In the next tutorial on this subject we will go over a more complex example that will show you how to control the creation of views in your Sencha Touch application based on the user’s roles.

Stay tuned!

Comments

  1. Dawesi says

    Great tutorials here bro!

    In your example the model should be ‘Role’ as models are singular and stores are plural using sencha’s naming conventions.

    As a dev it’s also easier to quickly understand what object you are using by this convention (as i never read the dot folders at a quick glance)

    • says

      “Roles” in this example is similar to an enumeration. I don’t know if you are familiar with them. I’m modeling the roles a user can play, not a role. Therefore, the convention does not apply. Or if you want to say that it applies, it’s safe to ignorig.

  2. Lucas says

    Great tutorial.
    Question, how is this truly secure? Would your web host (IIS/Tomcat) require authentication for your app? or if you are just calling a service with a username/password payload, how is that secured? encryption of some sort?
    Thanks!

    • says

      Nothing on the client side is secure.

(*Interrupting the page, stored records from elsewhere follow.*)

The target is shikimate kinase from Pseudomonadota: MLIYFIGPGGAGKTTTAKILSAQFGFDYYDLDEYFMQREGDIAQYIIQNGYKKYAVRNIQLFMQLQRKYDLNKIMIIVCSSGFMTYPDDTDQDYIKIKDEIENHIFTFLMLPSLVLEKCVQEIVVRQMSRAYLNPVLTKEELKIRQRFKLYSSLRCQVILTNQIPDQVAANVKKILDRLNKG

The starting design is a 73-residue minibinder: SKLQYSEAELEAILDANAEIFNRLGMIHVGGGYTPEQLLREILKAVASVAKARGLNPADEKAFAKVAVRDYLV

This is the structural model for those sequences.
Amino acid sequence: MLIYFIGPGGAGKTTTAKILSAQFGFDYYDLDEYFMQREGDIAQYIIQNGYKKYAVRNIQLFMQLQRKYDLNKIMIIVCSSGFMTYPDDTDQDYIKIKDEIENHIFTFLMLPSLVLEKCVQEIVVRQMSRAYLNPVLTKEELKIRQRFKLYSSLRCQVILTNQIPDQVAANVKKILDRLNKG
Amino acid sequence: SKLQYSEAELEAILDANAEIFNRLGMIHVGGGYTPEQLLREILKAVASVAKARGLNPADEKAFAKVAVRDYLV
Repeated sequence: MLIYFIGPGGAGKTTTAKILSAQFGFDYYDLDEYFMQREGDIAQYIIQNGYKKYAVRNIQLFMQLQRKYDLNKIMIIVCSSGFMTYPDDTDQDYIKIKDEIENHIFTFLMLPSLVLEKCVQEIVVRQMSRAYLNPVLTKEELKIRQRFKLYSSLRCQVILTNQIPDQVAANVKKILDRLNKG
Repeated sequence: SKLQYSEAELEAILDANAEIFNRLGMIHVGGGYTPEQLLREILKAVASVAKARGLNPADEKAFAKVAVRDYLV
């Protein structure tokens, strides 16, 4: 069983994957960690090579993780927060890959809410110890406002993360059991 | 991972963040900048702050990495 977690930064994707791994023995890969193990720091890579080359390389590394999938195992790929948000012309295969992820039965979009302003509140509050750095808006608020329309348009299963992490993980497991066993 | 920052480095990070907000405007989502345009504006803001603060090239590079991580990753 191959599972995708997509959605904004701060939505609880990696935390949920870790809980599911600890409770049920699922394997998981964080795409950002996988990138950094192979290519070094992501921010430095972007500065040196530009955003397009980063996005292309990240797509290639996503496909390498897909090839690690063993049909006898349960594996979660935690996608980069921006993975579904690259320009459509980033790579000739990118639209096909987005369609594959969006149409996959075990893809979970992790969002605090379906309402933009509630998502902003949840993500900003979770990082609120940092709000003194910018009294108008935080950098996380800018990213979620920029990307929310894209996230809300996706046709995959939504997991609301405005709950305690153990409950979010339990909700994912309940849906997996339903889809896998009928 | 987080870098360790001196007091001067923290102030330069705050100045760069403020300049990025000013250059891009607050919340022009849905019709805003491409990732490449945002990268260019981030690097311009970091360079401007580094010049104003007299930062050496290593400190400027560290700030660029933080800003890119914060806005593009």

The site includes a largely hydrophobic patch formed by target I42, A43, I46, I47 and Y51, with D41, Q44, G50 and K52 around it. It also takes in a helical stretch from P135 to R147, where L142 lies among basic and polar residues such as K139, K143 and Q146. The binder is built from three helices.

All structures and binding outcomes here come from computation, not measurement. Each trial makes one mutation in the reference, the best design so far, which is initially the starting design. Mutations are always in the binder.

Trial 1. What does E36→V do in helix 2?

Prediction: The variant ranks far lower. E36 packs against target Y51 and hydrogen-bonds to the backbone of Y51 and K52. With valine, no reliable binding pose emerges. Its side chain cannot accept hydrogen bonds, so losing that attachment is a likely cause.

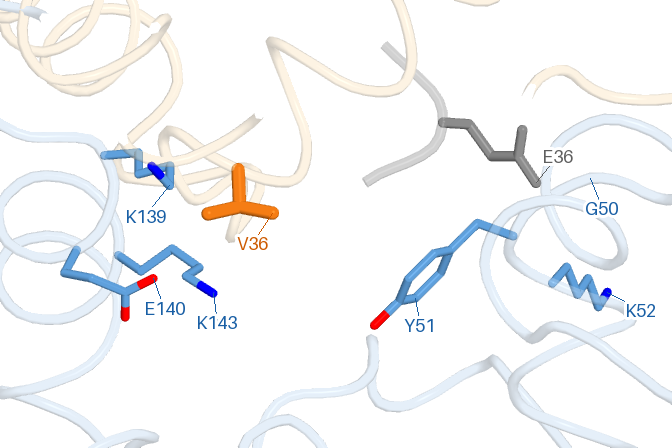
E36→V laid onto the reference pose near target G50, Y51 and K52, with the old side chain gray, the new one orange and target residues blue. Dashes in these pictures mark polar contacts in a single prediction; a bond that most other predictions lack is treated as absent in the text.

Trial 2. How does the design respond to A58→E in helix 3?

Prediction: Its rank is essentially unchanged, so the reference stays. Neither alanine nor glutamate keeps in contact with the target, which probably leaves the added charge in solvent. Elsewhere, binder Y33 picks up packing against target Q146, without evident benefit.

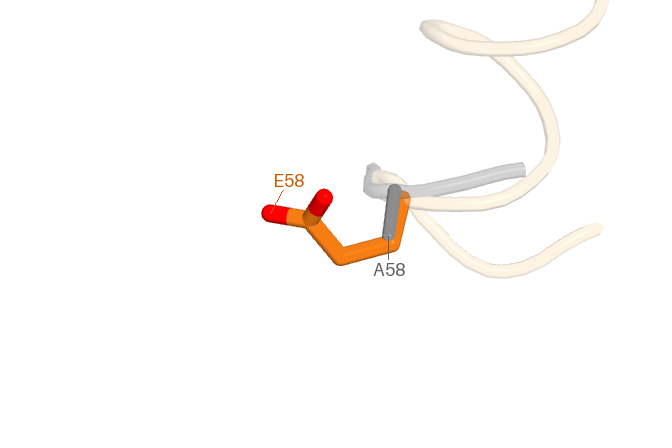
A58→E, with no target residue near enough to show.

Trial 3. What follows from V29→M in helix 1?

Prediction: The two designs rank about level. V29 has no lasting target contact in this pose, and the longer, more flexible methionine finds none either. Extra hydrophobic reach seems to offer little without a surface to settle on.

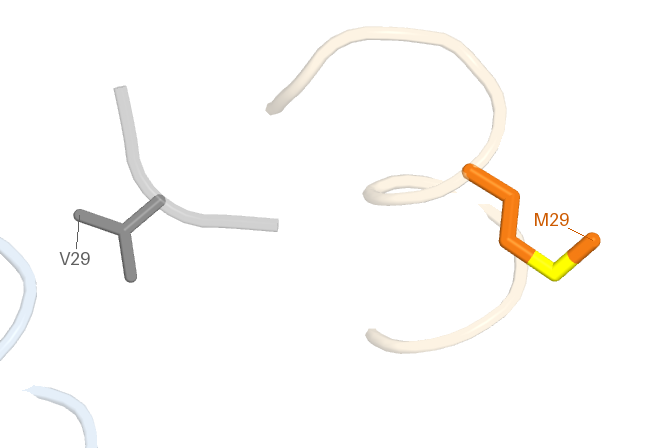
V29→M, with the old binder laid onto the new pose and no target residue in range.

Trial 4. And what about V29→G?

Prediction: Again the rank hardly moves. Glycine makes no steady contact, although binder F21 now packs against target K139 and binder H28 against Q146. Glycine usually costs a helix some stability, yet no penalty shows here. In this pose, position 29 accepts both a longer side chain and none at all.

This is one of the problems with web applications. You have to encrypt your traffic with the server and validate everything sent from the client so you can clearly establish that the user is authentic and has the appropriate rights.

  3. Jeffrey says

    Jorge, this is simply awesome! I have been looking for a comprehensive – but – concise tutorial on mobile (Sencha) development. Great job!!

    Just curious — have you done any Sencha development where the backend database is say – Oracle or MS SQL Server?

    • says

      Thank you. I have done a few projects using Sencha Touch and a SQL Server backend. And I am currently reviewing a Sencha Touch project with .NET backend that connects to Oracle.